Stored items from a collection

────────────────────

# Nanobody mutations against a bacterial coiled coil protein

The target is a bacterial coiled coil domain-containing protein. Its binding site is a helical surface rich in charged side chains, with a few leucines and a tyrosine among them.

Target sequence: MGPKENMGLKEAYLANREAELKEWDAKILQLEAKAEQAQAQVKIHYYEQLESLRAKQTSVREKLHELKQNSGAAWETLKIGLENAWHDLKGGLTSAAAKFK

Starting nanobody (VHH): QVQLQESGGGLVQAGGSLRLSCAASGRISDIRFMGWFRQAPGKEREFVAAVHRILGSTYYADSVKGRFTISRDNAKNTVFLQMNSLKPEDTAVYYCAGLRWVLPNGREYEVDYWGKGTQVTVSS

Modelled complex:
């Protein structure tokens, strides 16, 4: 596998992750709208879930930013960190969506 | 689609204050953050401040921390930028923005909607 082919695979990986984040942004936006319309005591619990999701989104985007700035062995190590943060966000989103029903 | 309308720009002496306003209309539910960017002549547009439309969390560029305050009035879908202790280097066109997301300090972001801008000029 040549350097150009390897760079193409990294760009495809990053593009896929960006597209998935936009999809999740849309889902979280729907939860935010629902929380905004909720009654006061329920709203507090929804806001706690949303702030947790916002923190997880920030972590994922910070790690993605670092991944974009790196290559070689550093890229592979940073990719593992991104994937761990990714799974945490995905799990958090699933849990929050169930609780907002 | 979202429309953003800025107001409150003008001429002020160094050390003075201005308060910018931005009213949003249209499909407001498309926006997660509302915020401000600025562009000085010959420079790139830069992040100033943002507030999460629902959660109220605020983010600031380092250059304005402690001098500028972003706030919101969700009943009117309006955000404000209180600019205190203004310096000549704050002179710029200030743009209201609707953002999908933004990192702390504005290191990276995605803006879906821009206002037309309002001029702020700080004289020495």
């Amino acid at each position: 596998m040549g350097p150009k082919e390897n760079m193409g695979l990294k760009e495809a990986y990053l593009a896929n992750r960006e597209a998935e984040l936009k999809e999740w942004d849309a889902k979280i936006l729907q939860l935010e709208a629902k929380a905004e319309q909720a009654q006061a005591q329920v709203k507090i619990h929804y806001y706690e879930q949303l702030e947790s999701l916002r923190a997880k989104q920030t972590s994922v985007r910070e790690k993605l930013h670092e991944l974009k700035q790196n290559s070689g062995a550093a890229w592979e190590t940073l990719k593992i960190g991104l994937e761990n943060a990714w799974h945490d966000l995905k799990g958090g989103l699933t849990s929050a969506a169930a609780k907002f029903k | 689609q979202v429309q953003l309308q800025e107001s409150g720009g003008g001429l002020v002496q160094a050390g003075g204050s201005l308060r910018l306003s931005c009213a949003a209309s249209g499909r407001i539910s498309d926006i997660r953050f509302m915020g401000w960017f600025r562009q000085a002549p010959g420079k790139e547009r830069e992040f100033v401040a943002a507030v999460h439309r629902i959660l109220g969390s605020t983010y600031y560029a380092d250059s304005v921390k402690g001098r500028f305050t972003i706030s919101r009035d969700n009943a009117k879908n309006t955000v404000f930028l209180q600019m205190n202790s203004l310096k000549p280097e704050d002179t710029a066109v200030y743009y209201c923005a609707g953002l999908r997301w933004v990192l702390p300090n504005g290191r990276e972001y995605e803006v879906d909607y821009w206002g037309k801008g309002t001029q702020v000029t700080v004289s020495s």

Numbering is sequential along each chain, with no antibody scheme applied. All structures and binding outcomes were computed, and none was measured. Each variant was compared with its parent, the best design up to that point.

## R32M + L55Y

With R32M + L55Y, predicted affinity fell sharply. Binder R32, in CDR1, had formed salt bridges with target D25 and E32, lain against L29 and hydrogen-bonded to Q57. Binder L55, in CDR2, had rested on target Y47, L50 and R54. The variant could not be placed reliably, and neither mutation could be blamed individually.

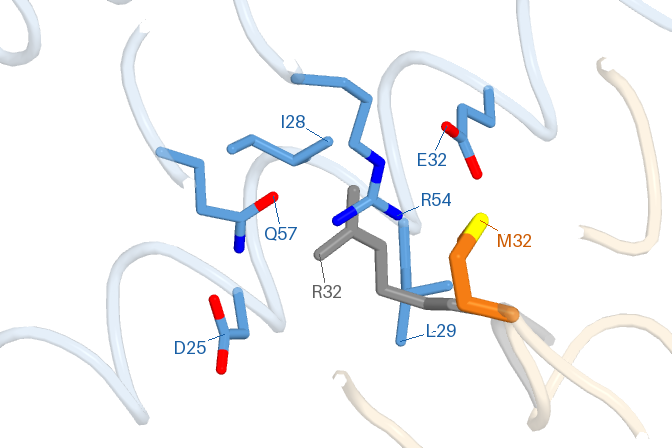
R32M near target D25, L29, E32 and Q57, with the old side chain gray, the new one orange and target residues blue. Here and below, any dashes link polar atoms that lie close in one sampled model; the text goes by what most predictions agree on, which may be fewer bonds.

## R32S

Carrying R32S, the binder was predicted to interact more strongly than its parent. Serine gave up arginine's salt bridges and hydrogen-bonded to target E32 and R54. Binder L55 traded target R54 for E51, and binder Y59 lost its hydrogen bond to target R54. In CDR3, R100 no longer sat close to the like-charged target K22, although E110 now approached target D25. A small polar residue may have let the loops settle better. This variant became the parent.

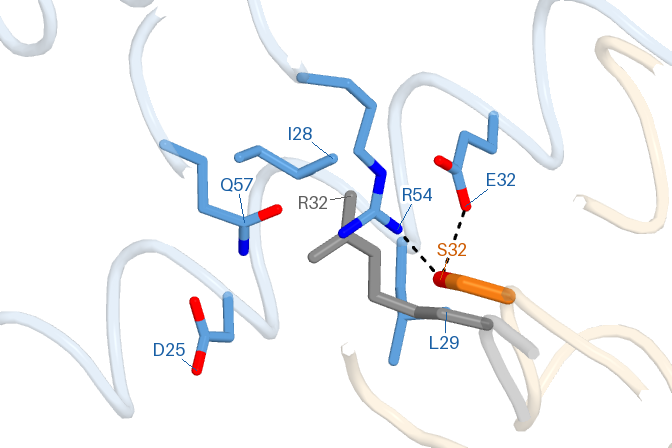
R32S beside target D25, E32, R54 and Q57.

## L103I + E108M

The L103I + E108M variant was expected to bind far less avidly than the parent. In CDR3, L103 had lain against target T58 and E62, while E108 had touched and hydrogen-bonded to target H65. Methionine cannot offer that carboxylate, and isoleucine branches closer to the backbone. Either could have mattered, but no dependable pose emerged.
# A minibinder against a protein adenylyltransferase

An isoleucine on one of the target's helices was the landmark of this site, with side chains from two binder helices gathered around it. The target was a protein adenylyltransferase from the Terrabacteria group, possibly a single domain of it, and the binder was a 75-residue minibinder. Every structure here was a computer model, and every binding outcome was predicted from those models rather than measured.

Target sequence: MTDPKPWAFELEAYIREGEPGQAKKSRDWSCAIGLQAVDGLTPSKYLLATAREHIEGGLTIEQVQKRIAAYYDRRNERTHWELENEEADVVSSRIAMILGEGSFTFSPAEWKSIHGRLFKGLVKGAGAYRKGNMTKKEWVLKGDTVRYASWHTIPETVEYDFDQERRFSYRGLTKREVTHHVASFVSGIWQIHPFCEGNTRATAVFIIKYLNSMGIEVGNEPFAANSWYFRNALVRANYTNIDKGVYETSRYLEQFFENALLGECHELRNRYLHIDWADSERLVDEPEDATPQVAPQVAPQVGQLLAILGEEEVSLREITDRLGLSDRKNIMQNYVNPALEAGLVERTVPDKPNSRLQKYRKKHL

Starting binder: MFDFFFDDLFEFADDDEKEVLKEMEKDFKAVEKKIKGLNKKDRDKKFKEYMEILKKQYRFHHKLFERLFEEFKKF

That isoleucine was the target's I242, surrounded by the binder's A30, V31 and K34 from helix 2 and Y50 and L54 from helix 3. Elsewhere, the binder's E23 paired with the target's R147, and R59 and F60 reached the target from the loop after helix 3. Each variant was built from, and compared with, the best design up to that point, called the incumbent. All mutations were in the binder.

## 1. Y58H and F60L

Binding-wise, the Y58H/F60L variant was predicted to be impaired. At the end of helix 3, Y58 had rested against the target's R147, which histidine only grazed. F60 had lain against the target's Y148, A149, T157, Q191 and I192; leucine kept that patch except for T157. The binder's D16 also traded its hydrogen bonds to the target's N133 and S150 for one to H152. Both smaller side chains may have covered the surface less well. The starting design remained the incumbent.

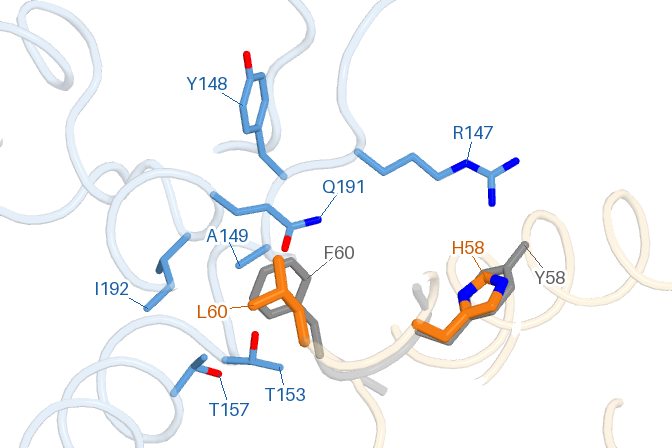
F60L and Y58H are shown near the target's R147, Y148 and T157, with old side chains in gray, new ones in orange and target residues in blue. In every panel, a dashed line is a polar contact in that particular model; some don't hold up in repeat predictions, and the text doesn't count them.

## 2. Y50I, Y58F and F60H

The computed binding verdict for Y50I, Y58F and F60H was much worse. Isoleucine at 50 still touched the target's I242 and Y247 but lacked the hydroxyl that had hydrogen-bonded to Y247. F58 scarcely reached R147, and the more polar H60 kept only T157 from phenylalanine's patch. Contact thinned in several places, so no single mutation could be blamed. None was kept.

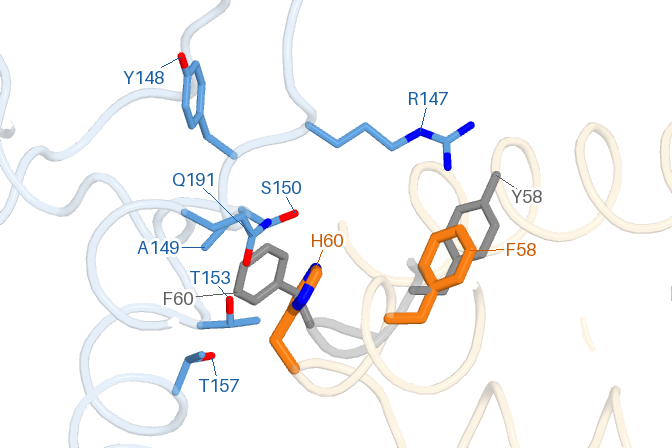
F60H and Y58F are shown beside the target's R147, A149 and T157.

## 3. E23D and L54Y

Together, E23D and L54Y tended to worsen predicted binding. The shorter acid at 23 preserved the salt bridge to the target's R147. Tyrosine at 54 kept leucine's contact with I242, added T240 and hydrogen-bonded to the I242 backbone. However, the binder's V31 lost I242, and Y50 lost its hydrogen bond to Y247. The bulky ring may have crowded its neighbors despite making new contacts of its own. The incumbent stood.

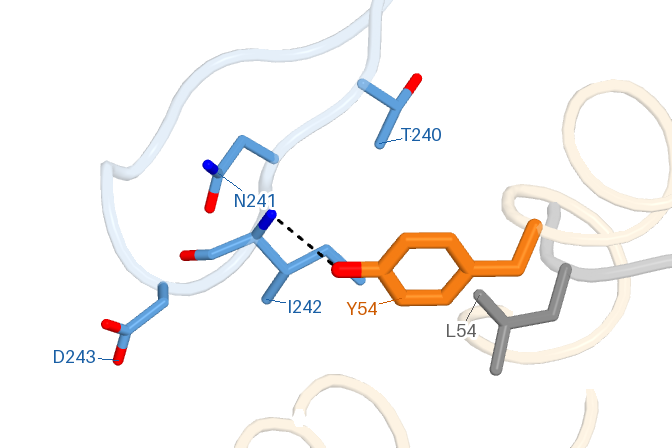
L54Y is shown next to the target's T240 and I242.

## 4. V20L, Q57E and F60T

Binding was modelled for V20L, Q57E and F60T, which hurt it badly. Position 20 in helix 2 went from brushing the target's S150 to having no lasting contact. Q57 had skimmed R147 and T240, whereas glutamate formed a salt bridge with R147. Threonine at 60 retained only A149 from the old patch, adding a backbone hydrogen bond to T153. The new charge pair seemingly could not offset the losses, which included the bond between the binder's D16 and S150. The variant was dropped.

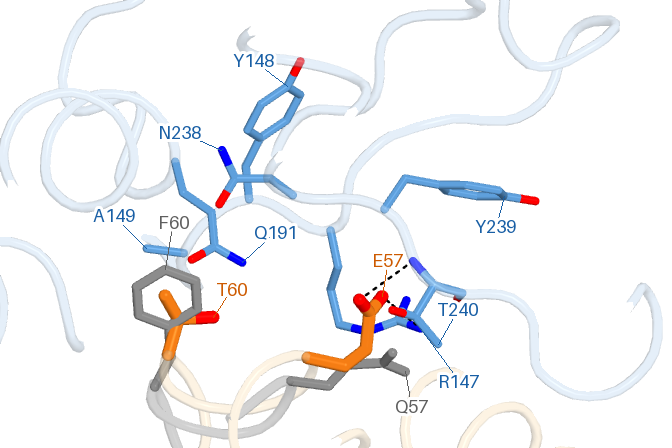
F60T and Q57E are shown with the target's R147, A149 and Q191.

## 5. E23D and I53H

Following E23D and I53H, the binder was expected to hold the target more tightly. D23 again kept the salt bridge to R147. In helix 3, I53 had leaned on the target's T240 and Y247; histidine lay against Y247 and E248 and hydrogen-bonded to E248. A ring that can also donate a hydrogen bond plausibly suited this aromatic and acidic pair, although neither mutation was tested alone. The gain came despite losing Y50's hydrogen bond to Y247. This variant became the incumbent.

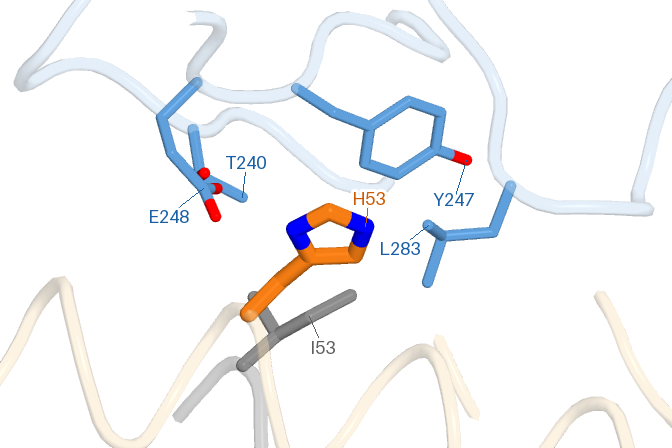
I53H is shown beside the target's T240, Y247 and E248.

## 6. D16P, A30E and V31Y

────────────────────

**Try it:** Report how many lines in the records above contain the word "minibinder", giving only the number.

**Response to the exercise:** 2